Unternehmen helfen einander durch unbürokratische Arbeitnehmerüberlassung

Corona-Hilfen

Unternehmen helfen einander durch unbürokratische Arbeitnehmerüberlassung

Unternehmen helfen einander durch unbürokratische Arbeitnehmerüberlassung

Im Zuge der Corona-Pandemie müssen viele Betriebe in Schleswig-Holstein ihren Betrieb einstellen oder zumindest einschränken. Viele beantragen zur Zeit Kurzarbeitergeld, um diese schwierige Zeit überbrücken zu können und es ist damit zu rechnen, dass in Kürze auch Beschäftigte ihren Arbeitsplatz verlieren werden. Auf der anderen Seite stehen Unternehmen, die aktuell händeringend Arbeitskräfte suchen, um durch ihre Tätigkeit die grundlegende Versorgung der Bevölkerung aufrecht zu erhalten.
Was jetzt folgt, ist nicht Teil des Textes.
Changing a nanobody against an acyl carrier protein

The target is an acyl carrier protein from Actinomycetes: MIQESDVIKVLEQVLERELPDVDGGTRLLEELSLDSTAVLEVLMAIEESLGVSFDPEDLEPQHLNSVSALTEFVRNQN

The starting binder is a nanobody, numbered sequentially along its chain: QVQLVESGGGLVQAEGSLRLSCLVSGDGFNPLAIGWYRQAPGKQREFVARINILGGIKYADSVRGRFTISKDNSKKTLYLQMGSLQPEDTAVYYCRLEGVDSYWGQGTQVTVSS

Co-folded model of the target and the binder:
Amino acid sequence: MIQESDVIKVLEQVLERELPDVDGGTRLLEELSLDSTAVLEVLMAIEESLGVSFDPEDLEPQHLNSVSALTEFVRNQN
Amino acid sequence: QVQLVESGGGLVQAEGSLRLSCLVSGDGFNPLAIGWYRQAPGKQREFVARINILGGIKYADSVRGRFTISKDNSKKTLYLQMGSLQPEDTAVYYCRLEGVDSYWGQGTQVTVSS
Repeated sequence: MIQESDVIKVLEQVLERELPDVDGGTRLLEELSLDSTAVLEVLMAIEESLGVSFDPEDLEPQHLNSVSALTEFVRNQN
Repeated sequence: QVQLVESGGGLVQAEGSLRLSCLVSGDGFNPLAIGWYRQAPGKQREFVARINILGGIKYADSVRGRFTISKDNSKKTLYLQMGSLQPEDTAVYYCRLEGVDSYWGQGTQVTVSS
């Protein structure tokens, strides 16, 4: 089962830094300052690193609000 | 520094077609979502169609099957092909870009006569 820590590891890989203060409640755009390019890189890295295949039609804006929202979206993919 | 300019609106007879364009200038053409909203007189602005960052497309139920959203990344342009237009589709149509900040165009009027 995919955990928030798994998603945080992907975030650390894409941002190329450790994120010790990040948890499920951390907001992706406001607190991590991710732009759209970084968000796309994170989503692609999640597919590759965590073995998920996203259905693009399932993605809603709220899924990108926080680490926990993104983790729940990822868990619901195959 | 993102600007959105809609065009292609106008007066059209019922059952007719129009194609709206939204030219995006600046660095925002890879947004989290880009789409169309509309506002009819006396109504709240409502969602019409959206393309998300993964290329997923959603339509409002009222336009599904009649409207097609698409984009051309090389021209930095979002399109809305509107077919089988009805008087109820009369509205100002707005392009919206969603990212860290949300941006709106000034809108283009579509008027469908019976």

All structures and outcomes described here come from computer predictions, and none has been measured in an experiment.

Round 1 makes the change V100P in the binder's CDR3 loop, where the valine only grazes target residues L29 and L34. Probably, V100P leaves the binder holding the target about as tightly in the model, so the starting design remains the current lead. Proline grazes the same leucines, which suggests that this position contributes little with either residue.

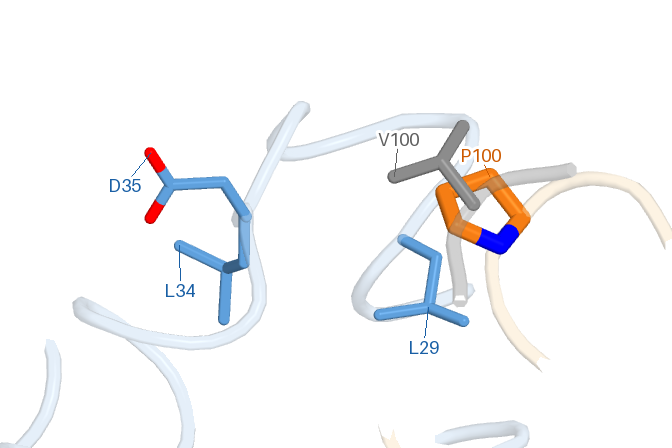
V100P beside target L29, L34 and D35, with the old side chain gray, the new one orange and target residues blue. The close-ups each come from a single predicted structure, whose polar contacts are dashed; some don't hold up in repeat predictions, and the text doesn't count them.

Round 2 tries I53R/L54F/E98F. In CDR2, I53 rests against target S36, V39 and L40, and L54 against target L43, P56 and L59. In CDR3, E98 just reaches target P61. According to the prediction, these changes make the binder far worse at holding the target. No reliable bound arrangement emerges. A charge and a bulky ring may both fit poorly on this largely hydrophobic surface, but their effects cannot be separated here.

Eine mögliche Alternative, insbesondere mit dem Ziel, nach der Krise mit bewährtem Personal wieder zügig durchstarten zu können, ist die Überlassung des eigenen Personals an Betriebe, die akuten Personalbedarf haben (sogenannte Arbeitnehmerüberlassung). Arbeitnehmerüberlassung bedeutet, dass ein Arbeitnehmer von einem Arbeitgeber einem Dritten gegen Entgelt und für eine begrenzte Zeit überlassen wird. Voraussetzungen hierfür sind

1. Die betroffenen Arbeitnehmenden haben der Überlassung zugestimmt

2. Das Unternehmen will nicht dauerhaft als Arbeitnehmerüberlasser tätig sein

3. Die einzelne Überlassung erfolgt zeitlich begrenzt auf die aktuelle Krisensituation

Aufgrund der aktuellen Corona-Situation gibt es neben landwirtschaftlichen Betrieben auch andere Unternehmen, z.B. in der Produktion von Sanitätsgütern, dem Lebensmittelhandel, dem Gesundheitswesen und der Logistik, die dringend auf personelle Hilfe angewiesen sind.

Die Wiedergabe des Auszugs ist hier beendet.